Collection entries
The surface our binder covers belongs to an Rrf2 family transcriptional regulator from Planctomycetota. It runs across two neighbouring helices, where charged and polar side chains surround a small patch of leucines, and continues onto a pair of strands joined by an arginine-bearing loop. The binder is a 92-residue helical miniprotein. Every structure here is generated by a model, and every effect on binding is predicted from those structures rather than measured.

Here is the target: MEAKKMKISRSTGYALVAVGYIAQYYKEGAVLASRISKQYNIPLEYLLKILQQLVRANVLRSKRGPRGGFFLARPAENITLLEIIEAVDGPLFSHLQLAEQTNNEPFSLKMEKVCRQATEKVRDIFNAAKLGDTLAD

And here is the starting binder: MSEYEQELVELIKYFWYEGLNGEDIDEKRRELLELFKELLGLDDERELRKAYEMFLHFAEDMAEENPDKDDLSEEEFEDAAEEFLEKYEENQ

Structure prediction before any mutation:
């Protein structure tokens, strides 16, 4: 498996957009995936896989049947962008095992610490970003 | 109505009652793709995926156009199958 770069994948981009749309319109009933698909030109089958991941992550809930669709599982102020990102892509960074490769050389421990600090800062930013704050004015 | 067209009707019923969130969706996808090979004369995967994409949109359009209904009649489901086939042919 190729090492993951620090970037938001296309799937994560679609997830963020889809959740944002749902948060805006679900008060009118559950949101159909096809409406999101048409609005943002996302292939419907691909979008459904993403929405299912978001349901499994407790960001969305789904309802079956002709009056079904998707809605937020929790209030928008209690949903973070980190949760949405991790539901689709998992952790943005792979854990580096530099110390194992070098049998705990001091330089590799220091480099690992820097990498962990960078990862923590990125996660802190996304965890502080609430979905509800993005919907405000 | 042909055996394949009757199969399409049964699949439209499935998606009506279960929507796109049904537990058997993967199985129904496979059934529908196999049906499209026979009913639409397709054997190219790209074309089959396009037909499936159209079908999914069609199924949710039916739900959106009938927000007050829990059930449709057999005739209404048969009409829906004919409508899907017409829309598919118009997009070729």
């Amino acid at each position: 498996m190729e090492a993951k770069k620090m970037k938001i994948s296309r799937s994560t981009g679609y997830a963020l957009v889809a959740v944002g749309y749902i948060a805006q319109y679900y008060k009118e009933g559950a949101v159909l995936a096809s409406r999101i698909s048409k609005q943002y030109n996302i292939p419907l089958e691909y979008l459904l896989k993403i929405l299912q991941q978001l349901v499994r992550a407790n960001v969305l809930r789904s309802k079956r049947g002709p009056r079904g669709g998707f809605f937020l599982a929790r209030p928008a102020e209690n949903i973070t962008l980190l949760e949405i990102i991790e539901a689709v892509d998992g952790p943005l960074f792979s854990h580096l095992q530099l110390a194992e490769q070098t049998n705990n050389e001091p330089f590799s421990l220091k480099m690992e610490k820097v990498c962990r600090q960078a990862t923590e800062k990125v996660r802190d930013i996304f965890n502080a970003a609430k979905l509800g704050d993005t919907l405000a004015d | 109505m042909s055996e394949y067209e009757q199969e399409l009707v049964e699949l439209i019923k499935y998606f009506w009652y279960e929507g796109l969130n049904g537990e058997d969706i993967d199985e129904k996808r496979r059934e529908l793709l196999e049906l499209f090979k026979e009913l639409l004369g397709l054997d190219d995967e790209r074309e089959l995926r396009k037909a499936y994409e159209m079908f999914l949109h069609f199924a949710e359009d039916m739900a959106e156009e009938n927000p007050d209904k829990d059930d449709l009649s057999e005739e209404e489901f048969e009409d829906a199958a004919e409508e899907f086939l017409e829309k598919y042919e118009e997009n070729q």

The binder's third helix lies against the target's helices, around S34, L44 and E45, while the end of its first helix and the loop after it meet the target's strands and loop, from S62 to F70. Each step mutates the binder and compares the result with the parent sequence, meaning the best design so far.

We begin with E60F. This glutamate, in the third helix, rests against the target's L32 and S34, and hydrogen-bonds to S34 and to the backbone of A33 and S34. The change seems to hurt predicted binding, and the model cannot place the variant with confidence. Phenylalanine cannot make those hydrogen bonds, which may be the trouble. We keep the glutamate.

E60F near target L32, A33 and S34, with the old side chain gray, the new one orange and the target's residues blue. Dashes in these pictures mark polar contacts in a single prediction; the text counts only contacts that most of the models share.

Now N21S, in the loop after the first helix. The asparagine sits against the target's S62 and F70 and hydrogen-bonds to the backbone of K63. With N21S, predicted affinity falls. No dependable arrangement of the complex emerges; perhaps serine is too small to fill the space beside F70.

PROBLEM
All of the lines above must be returned exactly.

TASK ANSWER
The surface our binder covers belongs to an Rrf2 family transcriptional regulator from Planctomycetota. It runs across two neighbouring helices, where charged and polar side chains surround a small patch of leucines, and continues onto a pair of strands joined by an arginine-bearing loop. The binder is a 92-residue helical miniprotein. Every structure here is generated by a model, and every effect on binding is predicted from those structures rather than measured.

Here is the target: MEAKKMKISRSTGYALVAVGYIAQYYKEGAVLASRISKQYNIPLEYLLKILQQLVRANVLRSKRGPRGGFFLARPAENITLLEIIEAVDGPLFSHLQLAEQTNNEPFSLKMEKVCRQATEKVRDIFNAAKLGDTLAD

And here is the starting binder: MSEYEQELVELIKYFWYEGLNGEDIDEKRRELLELFKELLGLDDERELRKAYEMFLHFAEDMAEENPDKDDLSEEEFEDAAEEFLEKYEENQ

Structure prediction before any mutation:
């Protein structure tokens, strides 16, 4: 498996957009995936896989049947962008095992610490970003 | 109505009652793709995926156009199958 770069994948981009749309319109009933698909030109089958991941992550809930669709599982102020990102892509960074490769050389421990600090800062930013704050004015 | 067209009707019923969130969706996808090979004369995967994409949109359009209904009649489901086939042919 190729090492993951620090970037938001296309799937994560679609997830963020889809959740944002749902948060805006679900008060009118559950949101159909096809409406999101048409609005943002996302292939419907691909979008459904993403929405299912978001349901499994407790960001969305789904309802079956002709009056079904998707809605937020929790209030928008209690949903973070980190949760949405991790539901689709998992952790943005792979854990580096530099110390194992070098049998705990001091330089590799220091480099690992820097990498962990960078990862923590990125996660802190996304965890502080609430979905509800993005919907405000 | 042909055996394949009757199969399409049964699949439209499935998606009506279960929507796109049904537990058997993967199985129904496979059934529908196999049906499209026979009913639409397709054997190219790209074309089959396009037909499936159209079908999914069609199924949710039916739900959106009938927000007050829990059930449709057999005739209404048969009409829906004919409508899907017409829309598919118009997009070729």
């Amino acid at each position: 498996m190729e090492a993951k770069k620090m970037k938001i994948s296309r799937s994560t981009g679609y997830a963020l957009v889809a959740v944002g749309y749902i948060a805006q319109y679900y008060k009118e009933g559950a949101v159909l995936a096809s409406r999101i698909s048409k609005q943002y030109n996302i292939p419907l089958e691909y979008l459904l896989k993403i929405l299912q991941q978001l349901v499994r992550a407790n960001v969305l809930r789904s309802k079956r049947g002709p009056r079904g669709g998707f809605f937020l599982a929790r209030p928008a102020e209690n949903i973070t962008l980190l949760e949405i990102i991790e539901a689709v892509d998992g952790p943005l960074f792979s854990h580096l095992q530099l110390a194992e490769q070098t049998n705990n050389e001091p330089f590799s421990l220091k480099m690992e610490k820097v990498c962990r600090q960078a990862t923590e800062k990125v996660r802190d930013i996304f965890n502080a970003a609430k979905l509800g704050d993005t919907l405000a004015d | 109505m042909s055996e394949y067209e009757q199969e399409l009707v049964e699949l439209i019923k499935y998606f009506w009652y279960e929507g796109l969130n049904g537990e058997d969706i993967d199985e129904k996808r496979r059934e529908l793709l196999e049906l499209f090979k026979e009913l639409l004369g397709l054997d190219d995967e790209r074309e089959l995926r396009k037909a499936y994409e159209m079908f999914l949109h069609f199924a949710e359009d039916m739900a959106e156009e009938n927000p007050d209904k829990d059930d449709l009649s057999e005739e209404e489901f048969e009409d829906a199958a004919e409508e899907f086939l017409e829309k598919y042919e118009e997009n070729q």

The binder's third helix lies against the target's helices, around S34, L44 and E45, while the end of its first helix and the loop after it meet the target's strands and loop, from S62 to F70. Each step mutates the binder and compares the result with the parent sequence, meaning the best design so far.

We begin with E60F. This glutamate, in the third helix, rests against the target's L32 and S34, and hydrogen-bonds to S34 and to the backbone of A33 and S34. The change seems to hurt predicted binding, and the model cannot place the variant with confidence. Phenylalanine cannot make those hydrogen bonds, which may be the trouble. We keep the glutamate.

E60F near target L32, A33 and S34, with the old side chain gray, the new one orange and the target's residues blue. Dashes in these pictures mark polar contacts in a single prediction; the text counts only contacts that most of the models share.

Now N21S, in the loop after the first helix. The asparagine sits against the target's S62 and F70 and hydrogen-bonds to the backbone of K63. With N21S, predicted affinity falls. No dependable arrangement of the complex emerges; perhaps serine is too small to fill the space beside F70.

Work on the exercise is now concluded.